Exercise: Which lines in the records below contain the word "minibinder"? Report each of them.

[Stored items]
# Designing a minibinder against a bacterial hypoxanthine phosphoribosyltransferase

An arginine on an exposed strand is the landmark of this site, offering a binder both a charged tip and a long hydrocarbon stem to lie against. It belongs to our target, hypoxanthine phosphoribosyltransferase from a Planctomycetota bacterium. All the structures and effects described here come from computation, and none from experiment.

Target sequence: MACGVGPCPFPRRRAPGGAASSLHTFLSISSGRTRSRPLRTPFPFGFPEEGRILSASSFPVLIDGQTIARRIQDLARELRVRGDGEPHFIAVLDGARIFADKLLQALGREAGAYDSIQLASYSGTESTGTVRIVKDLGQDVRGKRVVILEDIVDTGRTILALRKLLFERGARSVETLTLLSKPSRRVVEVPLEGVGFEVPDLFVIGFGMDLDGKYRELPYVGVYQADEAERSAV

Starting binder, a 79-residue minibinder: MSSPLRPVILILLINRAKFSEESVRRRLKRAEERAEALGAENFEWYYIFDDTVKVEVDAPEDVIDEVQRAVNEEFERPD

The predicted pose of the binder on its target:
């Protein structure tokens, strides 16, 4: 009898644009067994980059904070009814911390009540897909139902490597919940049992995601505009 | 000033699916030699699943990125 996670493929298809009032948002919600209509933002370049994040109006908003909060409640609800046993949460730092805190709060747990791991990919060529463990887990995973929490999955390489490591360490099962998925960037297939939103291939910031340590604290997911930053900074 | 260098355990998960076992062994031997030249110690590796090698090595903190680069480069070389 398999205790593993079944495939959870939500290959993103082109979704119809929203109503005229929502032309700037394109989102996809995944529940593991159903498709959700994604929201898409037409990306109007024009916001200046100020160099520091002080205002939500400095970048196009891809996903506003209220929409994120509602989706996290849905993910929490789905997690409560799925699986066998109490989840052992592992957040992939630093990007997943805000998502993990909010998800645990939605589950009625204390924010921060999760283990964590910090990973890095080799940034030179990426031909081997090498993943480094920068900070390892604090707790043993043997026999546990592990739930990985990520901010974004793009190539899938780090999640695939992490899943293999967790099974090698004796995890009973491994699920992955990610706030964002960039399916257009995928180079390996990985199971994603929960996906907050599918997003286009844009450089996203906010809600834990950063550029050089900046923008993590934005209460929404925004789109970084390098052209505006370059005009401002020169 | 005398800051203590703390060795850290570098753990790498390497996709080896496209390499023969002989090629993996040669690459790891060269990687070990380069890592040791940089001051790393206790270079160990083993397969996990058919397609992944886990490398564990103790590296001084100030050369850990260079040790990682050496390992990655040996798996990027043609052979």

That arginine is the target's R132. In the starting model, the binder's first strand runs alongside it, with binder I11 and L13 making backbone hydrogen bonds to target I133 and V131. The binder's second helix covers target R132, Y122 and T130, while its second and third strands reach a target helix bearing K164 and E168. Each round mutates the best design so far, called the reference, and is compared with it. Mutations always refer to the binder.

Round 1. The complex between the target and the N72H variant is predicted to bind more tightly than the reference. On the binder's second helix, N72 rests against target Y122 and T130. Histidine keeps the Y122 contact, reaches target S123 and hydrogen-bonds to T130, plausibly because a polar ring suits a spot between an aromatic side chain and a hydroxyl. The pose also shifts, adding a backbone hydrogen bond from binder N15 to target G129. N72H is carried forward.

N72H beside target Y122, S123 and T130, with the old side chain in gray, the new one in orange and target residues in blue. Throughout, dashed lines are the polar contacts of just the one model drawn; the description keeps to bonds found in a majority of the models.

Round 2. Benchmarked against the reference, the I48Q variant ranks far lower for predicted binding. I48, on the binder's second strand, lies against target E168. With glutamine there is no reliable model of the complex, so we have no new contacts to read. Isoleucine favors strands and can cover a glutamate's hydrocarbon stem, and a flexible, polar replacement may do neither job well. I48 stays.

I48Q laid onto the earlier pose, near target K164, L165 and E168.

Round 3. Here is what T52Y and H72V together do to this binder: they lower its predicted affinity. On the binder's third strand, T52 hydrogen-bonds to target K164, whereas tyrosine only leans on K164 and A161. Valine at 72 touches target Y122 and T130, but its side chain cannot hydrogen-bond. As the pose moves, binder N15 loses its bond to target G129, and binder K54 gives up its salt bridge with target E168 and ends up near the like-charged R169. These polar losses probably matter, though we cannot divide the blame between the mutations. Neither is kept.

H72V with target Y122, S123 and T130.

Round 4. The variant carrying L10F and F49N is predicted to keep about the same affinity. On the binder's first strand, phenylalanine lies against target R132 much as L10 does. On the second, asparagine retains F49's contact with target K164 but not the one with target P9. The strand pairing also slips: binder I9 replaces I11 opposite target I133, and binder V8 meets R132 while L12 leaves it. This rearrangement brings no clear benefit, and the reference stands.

Output below:
# Designing a minibinder against a bacterial hypoxanthine phosphoribosyltransferase
Starting binder, a 79-residue minibinder: MSSPLRPVILILLINRAKFSEESVRRRLKRAEERAEALGAENFEWYYIFDDTVKVEVDAPEDVIDEVQRAVNEEFERPD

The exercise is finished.